Any help would be greatly appreciated.
Thanks.
 

335 Posts

October 18th, 2004 03:00

When you boot up, enter the BIOS. Does it say it is an Inspiron BIOS or a Dimension? As far as I know, the latest BIOS for the Inspiron is A-11. If the tech installed the Dimension BIOS, it will not recognize the APR for the Inspiron.

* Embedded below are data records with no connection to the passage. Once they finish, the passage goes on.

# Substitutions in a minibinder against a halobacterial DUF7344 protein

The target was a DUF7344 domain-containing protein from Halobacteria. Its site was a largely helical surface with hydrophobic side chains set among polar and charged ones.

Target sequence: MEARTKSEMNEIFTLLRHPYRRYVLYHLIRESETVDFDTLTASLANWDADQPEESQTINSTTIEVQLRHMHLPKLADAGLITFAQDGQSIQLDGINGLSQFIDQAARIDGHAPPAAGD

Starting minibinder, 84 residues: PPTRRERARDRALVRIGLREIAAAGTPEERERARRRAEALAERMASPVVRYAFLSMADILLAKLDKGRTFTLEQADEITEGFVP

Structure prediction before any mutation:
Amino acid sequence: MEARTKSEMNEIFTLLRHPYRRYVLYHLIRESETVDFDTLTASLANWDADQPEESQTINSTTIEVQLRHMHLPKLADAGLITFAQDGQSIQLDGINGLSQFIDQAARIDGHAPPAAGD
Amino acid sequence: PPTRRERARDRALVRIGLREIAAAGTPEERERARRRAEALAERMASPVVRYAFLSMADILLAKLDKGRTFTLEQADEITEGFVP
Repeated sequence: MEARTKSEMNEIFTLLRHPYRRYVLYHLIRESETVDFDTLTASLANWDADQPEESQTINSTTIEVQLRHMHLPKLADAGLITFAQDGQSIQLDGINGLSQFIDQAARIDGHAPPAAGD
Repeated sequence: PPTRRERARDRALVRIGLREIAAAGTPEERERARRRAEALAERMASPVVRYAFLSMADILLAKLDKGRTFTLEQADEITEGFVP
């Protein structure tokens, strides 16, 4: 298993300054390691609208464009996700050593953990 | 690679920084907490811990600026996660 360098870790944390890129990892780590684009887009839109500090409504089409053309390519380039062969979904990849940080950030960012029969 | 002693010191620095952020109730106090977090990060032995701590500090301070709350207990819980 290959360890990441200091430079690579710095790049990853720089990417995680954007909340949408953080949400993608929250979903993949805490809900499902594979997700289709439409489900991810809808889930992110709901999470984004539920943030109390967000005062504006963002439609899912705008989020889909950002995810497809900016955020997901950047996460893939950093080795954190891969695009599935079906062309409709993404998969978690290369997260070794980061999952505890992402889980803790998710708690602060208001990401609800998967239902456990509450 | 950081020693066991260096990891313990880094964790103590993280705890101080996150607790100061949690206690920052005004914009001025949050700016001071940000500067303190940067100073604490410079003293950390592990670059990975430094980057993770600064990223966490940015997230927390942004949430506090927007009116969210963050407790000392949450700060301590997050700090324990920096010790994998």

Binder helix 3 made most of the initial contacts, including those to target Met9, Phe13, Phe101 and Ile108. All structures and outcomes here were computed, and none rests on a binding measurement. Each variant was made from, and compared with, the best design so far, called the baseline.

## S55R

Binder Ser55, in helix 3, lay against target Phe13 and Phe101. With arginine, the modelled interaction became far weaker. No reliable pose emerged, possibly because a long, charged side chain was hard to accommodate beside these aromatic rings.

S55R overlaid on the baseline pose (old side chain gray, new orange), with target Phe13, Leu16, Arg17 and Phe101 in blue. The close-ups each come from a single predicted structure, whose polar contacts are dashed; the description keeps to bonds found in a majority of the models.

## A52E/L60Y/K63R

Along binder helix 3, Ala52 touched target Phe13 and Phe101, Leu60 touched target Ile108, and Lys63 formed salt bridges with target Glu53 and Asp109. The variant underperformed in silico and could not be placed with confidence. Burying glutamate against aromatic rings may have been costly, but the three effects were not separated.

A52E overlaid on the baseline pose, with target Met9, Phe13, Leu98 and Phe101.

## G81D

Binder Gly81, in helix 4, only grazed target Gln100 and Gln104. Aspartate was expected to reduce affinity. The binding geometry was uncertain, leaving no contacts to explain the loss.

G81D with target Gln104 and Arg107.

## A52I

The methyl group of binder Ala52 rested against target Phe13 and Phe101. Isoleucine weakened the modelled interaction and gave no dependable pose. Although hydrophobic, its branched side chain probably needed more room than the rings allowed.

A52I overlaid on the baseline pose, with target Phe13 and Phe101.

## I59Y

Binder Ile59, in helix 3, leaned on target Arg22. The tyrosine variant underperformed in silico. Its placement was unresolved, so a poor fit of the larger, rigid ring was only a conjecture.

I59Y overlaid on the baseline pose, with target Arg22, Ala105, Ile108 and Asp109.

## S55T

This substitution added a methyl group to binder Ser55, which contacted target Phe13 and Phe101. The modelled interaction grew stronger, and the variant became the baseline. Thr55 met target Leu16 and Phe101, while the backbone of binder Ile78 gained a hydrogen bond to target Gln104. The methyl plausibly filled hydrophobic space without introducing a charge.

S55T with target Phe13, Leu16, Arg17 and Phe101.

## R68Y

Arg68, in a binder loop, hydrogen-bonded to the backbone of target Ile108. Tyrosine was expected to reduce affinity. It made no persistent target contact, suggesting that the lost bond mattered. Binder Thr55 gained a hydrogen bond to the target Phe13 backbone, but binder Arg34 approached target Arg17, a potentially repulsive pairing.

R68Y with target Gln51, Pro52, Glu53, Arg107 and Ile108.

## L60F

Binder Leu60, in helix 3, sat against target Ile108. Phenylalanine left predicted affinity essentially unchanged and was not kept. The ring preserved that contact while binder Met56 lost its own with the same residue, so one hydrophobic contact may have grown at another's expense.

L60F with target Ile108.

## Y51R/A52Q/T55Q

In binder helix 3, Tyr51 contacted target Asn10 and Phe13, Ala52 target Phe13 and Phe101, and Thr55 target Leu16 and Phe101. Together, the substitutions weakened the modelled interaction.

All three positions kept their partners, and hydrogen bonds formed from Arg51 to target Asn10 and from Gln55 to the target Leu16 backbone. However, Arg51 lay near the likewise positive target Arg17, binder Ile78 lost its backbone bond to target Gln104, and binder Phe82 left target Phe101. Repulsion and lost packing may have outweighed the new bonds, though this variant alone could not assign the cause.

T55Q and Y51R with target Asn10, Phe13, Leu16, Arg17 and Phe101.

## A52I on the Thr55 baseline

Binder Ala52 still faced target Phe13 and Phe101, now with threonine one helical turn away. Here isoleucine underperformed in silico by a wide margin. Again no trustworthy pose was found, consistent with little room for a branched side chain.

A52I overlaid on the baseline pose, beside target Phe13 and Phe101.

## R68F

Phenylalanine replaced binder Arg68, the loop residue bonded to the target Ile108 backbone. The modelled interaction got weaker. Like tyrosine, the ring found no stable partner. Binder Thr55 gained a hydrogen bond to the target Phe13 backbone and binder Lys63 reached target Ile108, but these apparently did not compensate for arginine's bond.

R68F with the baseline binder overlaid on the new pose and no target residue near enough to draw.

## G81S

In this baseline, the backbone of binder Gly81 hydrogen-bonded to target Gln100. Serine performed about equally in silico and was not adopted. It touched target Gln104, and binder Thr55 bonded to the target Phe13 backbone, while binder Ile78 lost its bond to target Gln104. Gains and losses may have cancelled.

If it is the incorrect BIOS (which will work fine on the Inspiron with the exception of the APR), you need to download A-11 and install it. Use the floppy method. You may have to boot to the floppy and give the command from the command prompt using the /forceit switch on the command line.

335 Posts

October 18th, 2004 03:00

I wanted to correct a mistyping in my previous reply. It is not the Dimension, but the Latitude BIOS that the tech probably installed. I don't think the Dimension BIOS would work on the Inspiron.

29 Posts

October 18th, 2004 09:00

Thanks for the info. So I download A11 and copy on the floppy the BIOS file/s. Then boot with that floppy which will roll back to old version. Do I need OS files on that floppy?
 
Thanks.

3.2K Posts

October 18th, 2004 10:00

Please look at your other post and in the future do not cross post. It makes it very hard to help.

Thanks

335 Posts

October 18th, 2004 13:00

When you download the floppy version, it will create the boot floppy and install the OS on it. You then boot to the floppy and the autoexec.bat file will run the bios program. If you get a report that the hardware is incorrect, look at the command in the autoexec.bat file (type autoexec.bat) and then manually type that command at the prompt and add the /forceit switch to it. It should then update the BIOS. You must have both the battery and the AC running to do this. Do not interrupt the process or you will have a doorstop.

Alternatively, you could call Dell and have the tech come out and install the correct BIOS. Since he installed the wrong one, he should do this for no charge.